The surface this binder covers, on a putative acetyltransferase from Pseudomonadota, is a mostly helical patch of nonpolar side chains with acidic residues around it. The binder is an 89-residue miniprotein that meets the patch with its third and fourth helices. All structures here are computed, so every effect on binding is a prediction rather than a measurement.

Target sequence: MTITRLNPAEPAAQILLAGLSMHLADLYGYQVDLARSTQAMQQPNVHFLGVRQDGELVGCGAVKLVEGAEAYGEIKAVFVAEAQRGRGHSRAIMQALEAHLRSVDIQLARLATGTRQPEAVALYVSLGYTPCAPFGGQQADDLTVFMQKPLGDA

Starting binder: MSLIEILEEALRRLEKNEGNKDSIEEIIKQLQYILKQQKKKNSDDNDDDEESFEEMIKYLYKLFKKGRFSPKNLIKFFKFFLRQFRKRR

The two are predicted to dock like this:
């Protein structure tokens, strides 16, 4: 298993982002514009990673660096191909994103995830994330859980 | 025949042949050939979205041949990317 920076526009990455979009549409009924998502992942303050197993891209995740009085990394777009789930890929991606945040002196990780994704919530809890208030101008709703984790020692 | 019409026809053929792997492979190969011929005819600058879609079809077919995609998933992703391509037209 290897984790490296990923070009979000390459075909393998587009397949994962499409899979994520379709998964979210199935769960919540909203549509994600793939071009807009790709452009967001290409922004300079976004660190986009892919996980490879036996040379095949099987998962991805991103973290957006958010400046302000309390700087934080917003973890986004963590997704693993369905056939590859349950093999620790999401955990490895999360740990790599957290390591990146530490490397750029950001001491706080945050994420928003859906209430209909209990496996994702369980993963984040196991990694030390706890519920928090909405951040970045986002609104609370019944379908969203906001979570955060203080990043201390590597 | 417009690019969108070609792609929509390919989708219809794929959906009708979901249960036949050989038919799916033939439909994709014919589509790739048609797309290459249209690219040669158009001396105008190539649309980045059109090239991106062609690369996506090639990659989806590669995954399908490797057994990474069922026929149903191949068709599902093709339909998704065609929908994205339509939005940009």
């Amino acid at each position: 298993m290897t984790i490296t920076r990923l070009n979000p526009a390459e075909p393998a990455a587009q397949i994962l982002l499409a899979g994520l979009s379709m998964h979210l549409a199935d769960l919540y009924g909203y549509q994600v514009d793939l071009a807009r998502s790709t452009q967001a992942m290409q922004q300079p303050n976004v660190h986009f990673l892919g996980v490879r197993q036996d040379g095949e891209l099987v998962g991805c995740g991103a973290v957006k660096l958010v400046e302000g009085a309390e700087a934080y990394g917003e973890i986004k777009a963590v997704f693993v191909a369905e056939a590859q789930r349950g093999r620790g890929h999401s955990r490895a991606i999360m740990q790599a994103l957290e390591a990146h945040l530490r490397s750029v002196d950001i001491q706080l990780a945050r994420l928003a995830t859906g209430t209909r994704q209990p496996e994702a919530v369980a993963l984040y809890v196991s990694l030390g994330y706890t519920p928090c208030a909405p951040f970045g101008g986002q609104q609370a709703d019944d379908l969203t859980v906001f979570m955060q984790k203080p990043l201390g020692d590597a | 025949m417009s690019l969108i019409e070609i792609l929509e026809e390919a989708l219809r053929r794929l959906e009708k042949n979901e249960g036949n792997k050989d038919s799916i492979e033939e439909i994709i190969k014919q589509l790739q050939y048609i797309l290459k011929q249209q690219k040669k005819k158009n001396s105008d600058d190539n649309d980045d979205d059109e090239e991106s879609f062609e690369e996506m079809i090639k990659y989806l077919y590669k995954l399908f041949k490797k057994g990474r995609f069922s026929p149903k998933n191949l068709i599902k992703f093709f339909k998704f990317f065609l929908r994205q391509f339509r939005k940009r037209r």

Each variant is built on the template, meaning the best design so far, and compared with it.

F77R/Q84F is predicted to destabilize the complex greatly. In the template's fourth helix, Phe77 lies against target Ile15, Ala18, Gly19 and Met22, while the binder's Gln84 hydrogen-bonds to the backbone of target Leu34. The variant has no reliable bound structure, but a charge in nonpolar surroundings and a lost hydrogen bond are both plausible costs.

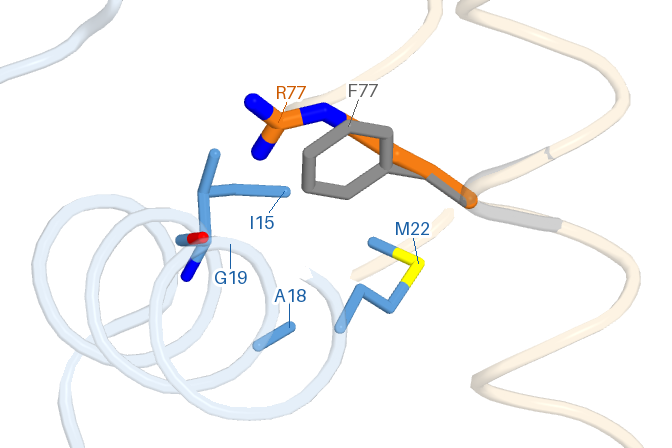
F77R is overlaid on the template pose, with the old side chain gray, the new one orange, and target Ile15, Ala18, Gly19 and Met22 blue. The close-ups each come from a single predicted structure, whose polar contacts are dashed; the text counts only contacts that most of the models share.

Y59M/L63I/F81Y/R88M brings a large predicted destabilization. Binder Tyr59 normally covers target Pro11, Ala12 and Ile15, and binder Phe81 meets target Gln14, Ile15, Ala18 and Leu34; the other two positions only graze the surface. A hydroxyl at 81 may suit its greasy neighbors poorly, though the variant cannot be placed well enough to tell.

------------------------------------

THE PROBLEM ::
Repeat exactly the lines from the one holding "F77R/Q84F is predicted" through the last line of the entries, both included; the pictures do not belong in the copy.

OUTPUT ::
F77R/Q84F is predicted to destabilize the complex greatly. In the template's fourth helix, Phe77 lies against target Ile15, Ala18, Gly19 and Met22, while the binder's Gln84 hydrogen-bonds to the backbone of target Leu34. The variant has no reliable bound structure, but a charge in nonpolar surroundings and a lost hydrogen bond are both plausible costs.

F77R is overlaid on the template pose, with the old side chain gray, the new one orange, and target Ile15, Ala18, Gly19 and Met22 blue. The close-ups each come from a single predicted structure, whose polar contacts are dashed; the text counts only contacts that most of the models share.

Y59M/L63I/F81Y/R88M brings a large predicted destabilization. Binder Tyr59 normally covers target Pro11, Ala12 and Ile15, and binder Phe81 meets target Gln14, Ile15, Ala18 and Leu34; the other two positions only graze the surface. A hydroxyl at 81 may suit its greasy neighbors poorly, though the variant cannot be placed well enough to tell.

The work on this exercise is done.